The family of the murine FcγRs consists of three activating (FcγRI, III, IV) and one inhibitory (FcγRIIB) member. Importantly, all inflammatory cell types (such as mast cells, monocytes, macrophages, eosinophils and neutrophils) express activating and inhibitory FcγRs simultaneously, thereby setting a threshold for cell activation by IgG [2]. Low affinity FcγRIII can be engaged by IgG1 and IgG2, whereas FcγRIV can be engaged by IgG2 antibodies only [1].

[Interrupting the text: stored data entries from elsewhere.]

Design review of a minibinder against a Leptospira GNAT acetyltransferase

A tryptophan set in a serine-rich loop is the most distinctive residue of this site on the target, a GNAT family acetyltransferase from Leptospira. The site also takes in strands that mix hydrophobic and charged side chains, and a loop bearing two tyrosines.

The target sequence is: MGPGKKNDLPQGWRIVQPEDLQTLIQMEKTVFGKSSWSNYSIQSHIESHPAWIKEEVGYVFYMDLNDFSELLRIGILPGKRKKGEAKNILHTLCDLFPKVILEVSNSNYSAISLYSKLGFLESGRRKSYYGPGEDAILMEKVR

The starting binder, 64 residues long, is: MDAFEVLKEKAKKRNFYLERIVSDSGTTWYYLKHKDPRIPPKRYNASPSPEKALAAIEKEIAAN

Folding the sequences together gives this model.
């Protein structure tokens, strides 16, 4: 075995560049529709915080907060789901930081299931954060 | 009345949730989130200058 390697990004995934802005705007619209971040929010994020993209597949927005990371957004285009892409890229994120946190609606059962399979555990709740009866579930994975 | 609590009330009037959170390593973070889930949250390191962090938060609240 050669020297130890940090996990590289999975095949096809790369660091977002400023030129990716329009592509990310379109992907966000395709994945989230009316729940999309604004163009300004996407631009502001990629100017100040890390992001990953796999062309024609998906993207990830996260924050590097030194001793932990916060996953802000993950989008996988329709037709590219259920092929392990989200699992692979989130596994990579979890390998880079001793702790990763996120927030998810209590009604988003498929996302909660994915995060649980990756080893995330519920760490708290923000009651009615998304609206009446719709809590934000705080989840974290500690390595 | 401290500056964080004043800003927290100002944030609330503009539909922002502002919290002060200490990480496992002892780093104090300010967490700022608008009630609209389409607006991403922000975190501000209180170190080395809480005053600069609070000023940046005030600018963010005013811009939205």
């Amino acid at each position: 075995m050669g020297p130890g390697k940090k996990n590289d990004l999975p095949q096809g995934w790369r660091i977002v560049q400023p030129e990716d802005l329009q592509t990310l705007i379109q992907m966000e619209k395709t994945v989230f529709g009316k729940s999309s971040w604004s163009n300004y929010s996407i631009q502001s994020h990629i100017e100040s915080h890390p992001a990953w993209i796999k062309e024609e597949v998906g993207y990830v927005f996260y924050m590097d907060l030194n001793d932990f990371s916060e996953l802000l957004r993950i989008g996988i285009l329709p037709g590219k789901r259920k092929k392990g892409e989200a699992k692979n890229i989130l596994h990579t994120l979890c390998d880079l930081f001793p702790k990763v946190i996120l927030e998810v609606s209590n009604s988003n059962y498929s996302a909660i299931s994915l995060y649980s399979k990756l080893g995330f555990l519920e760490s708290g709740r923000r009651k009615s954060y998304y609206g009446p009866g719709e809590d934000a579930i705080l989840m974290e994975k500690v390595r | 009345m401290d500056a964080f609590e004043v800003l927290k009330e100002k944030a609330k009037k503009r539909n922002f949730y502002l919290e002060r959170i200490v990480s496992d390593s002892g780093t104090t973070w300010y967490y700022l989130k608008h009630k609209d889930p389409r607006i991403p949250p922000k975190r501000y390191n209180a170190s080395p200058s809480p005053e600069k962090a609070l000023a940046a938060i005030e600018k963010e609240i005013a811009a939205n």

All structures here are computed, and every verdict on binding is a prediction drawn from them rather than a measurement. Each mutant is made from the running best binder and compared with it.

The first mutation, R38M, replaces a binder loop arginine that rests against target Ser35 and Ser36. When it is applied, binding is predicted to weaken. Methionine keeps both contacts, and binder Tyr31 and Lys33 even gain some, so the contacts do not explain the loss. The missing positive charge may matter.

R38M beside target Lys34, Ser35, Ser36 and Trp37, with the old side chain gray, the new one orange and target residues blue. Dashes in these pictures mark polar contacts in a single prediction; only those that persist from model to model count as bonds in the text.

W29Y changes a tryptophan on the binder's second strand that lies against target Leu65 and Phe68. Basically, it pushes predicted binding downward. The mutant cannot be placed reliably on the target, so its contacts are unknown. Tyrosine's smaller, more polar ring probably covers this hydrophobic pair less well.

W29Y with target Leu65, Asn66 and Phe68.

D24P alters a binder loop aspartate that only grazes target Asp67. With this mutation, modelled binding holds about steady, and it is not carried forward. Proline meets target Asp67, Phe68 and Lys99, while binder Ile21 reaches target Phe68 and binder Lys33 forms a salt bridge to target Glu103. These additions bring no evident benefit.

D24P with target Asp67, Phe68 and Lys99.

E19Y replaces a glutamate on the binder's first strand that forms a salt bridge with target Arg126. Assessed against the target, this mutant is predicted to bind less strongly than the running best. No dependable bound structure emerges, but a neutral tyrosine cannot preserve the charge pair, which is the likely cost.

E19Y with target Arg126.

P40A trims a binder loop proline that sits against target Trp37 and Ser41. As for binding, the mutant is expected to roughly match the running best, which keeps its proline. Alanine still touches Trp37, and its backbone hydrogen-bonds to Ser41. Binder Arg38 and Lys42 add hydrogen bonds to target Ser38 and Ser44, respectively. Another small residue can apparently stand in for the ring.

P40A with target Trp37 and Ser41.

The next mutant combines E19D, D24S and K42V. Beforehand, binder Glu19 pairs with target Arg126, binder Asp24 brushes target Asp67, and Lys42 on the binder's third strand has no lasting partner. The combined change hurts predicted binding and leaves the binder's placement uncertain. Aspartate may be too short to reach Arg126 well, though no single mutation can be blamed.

The activation of complement can occur by three different pathways, the classical (CP), the lectin (LP), and the alternative pathway (AP). The CP is activated primarily by antigen-antibody complexes binding to C1q, the LP is initiated by ficolins and mannan binding lectin (MBL) binding to certain carbohydrates, and the AP can be activated by spontaneous C3 hydrolysis or via properdin, generating C3(H₂O), which can bind factor B (fB). Activation of each of these pathways generates C3-convertases resulting in activation of the common terminal pathway and initiating several effector responses, such as chemotaxis by C3a and C5a, opsonization by C3b, and cell lysis by the membrane attack complex (MAC) [3].

Occasionally, in the setting of an autoimmune disease, IgG antibodies to autologous structures may develop and cause different forms of tissue damage. Many informative animal models are available in which autoantibodies play a clear role, providing opportunities for detailed analysis of similar disease pathways operating in human autoimmune diseases. In this review we have focused on effector pathways involved in murine models of rheumatoid arthritis, glomerulonephritis and autoimmune subepidermal blistering diseases.